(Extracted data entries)
----------------

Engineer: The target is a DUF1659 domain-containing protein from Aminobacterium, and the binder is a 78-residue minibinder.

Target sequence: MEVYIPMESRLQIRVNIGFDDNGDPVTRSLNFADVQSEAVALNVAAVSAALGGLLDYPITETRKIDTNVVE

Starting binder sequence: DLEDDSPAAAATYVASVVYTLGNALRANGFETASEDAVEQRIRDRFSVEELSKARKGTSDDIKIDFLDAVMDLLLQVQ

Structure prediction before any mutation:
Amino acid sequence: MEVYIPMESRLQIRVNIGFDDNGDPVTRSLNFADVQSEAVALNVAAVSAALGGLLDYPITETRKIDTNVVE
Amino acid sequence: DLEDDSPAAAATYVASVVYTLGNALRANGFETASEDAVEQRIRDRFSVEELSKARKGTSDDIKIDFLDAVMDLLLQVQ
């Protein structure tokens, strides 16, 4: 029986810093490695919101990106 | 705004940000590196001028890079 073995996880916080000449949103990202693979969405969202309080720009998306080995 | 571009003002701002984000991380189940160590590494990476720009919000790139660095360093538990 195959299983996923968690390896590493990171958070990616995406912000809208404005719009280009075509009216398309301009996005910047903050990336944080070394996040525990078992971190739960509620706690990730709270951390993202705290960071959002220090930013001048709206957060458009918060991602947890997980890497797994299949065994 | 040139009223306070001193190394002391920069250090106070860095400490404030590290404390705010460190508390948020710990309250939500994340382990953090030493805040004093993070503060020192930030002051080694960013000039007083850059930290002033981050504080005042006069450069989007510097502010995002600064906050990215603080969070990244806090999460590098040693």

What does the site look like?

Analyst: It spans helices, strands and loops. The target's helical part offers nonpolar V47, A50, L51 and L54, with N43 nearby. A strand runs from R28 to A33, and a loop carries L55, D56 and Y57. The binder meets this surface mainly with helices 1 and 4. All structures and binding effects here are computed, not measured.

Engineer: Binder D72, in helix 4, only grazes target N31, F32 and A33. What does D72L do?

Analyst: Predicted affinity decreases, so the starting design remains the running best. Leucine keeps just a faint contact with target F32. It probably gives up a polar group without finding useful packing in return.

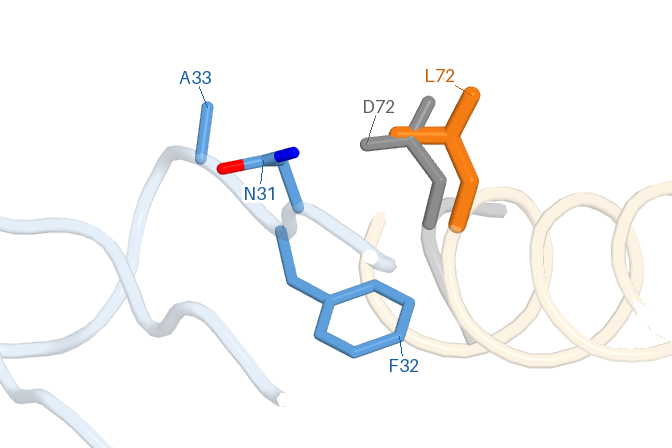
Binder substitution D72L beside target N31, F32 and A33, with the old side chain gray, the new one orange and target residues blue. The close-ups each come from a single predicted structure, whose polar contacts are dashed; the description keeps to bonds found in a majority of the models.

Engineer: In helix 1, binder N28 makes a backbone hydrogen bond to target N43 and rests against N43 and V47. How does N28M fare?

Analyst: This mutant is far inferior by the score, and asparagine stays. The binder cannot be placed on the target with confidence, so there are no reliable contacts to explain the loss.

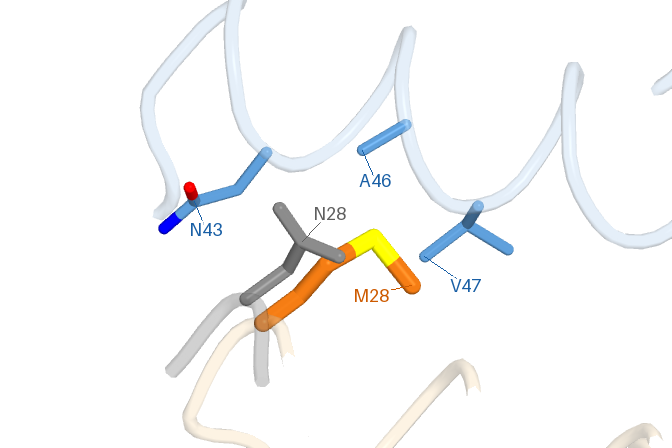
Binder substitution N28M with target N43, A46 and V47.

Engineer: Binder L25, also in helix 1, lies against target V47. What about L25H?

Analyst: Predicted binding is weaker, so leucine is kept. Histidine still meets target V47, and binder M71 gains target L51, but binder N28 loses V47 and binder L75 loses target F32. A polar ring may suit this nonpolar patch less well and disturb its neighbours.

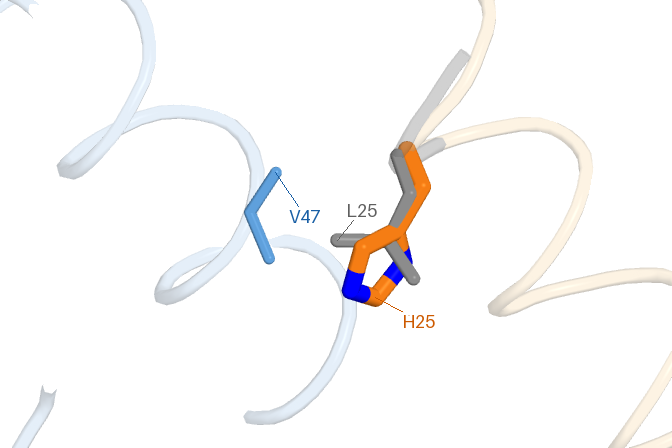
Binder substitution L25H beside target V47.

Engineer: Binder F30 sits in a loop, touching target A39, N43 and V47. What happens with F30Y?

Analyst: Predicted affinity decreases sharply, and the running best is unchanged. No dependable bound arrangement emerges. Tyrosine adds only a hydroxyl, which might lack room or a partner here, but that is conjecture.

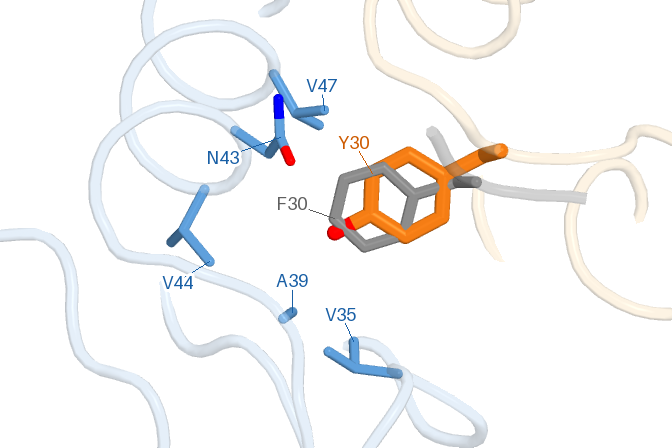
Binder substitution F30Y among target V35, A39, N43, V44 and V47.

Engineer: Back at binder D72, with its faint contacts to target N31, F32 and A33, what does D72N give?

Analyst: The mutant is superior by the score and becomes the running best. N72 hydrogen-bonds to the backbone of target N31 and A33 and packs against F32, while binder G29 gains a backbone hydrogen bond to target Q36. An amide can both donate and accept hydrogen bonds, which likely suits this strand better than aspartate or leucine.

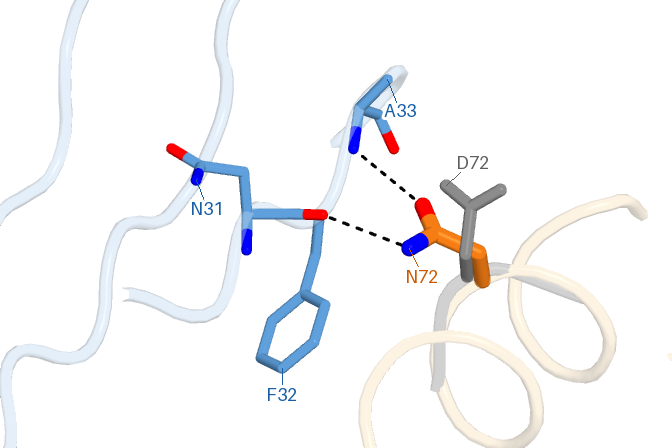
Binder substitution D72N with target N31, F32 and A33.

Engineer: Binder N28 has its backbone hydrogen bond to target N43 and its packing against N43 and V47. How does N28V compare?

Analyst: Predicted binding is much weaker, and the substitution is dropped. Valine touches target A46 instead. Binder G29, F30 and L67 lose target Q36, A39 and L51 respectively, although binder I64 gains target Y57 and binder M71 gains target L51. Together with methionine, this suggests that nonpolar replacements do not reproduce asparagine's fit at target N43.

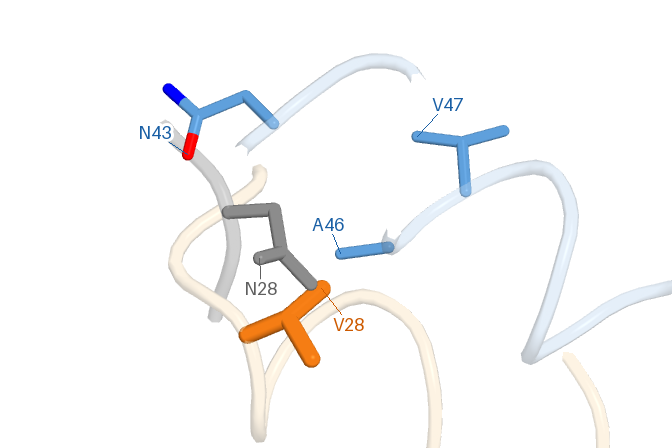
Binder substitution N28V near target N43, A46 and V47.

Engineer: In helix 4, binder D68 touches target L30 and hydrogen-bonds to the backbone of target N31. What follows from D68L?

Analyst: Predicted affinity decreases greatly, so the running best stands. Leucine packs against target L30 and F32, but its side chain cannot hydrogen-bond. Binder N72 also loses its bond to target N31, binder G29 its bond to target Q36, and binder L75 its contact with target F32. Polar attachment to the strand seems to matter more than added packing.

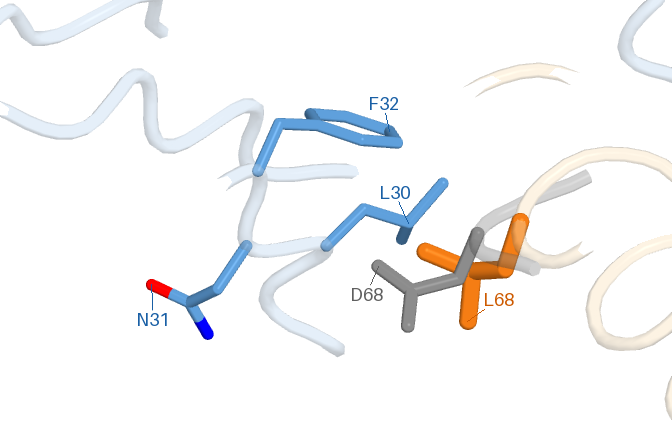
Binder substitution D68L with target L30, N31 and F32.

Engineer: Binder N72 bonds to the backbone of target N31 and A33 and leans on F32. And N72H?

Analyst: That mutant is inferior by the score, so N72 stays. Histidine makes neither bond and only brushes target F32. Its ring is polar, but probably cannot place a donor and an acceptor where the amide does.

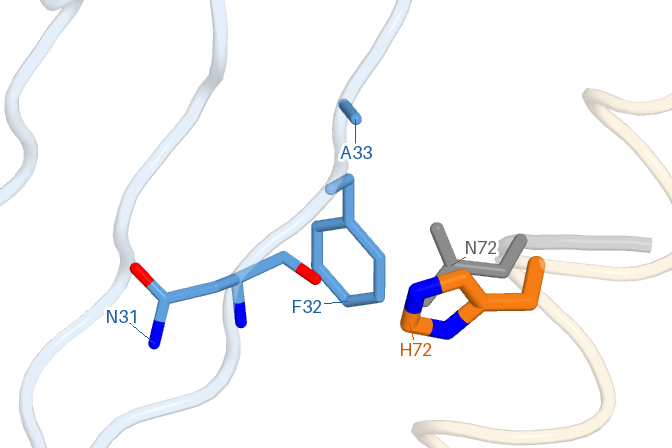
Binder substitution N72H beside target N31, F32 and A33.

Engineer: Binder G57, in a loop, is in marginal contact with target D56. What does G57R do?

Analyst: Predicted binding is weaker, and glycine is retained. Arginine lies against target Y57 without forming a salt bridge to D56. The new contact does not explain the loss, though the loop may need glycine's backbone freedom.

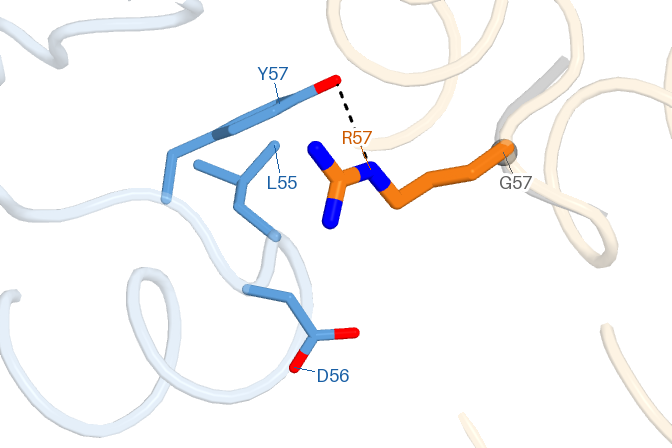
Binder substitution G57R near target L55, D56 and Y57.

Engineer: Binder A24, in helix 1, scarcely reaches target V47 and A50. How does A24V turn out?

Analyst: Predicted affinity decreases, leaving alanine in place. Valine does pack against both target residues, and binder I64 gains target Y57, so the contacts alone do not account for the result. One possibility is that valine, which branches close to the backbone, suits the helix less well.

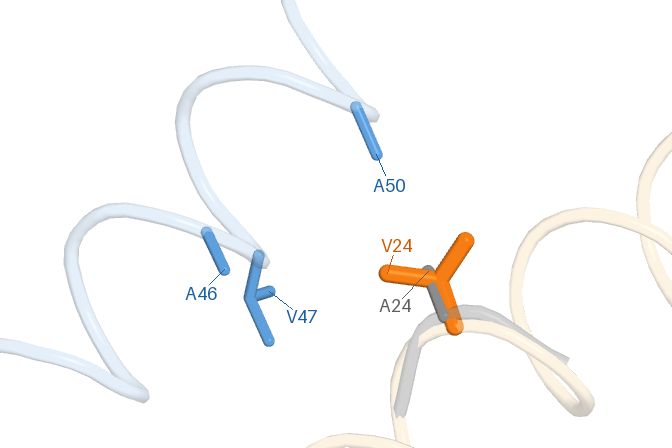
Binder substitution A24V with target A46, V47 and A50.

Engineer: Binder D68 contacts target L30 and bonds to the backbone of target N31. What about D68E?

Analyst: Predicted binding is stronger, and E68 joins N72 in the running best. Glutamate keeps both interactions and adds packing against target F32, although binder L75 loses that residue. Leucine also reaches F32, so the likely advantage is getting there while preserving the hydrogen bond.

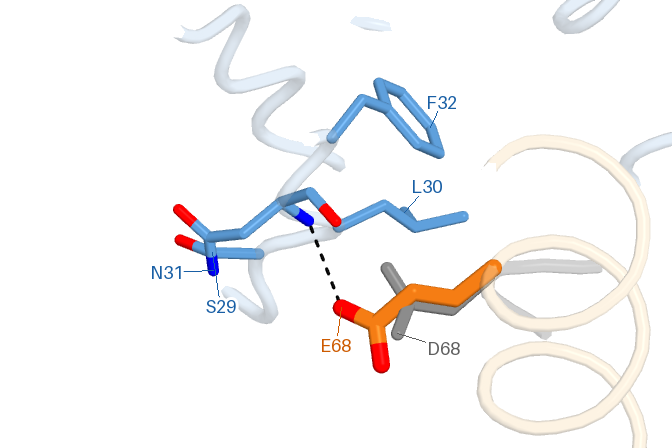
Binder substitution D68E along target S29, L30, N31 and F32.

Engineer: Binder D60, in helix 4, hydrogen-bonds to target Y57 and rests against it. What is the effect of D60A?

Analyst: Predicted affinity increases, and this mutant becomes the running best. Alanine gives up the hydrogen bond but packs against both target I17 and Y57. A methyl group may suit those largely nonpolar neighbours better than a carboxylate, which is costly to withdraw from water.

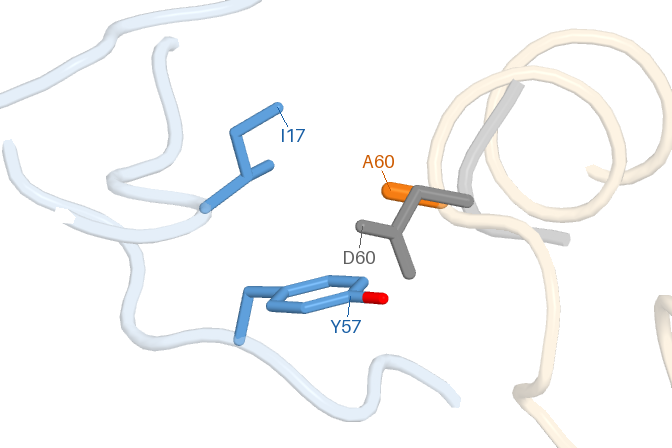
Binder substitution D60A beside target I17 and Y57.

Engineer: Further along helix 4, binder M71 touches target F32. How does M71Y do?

----------------

-- REQUIRED ACTION --
All lines of the records containing "only" should be shown.

-- RESPONSE --
Engineer: Binder D72, in helix 4, only grazes target N31, F32 and A33. What does D72L do?
Analyst: Predicted affinity decreases sharply, and the running best is unchanged. No dependable bound arrangement emerges. Tyrosine adds only a hydroxyl, which might lack room or a partner here, but that is conjecture.
Analyst: That mutant is inferior by the score, so N72 stays. Histidine makes neither bond and only brushes target F32. Its ring is polar, but probably cannot place a donor and an acceptor where the amide does.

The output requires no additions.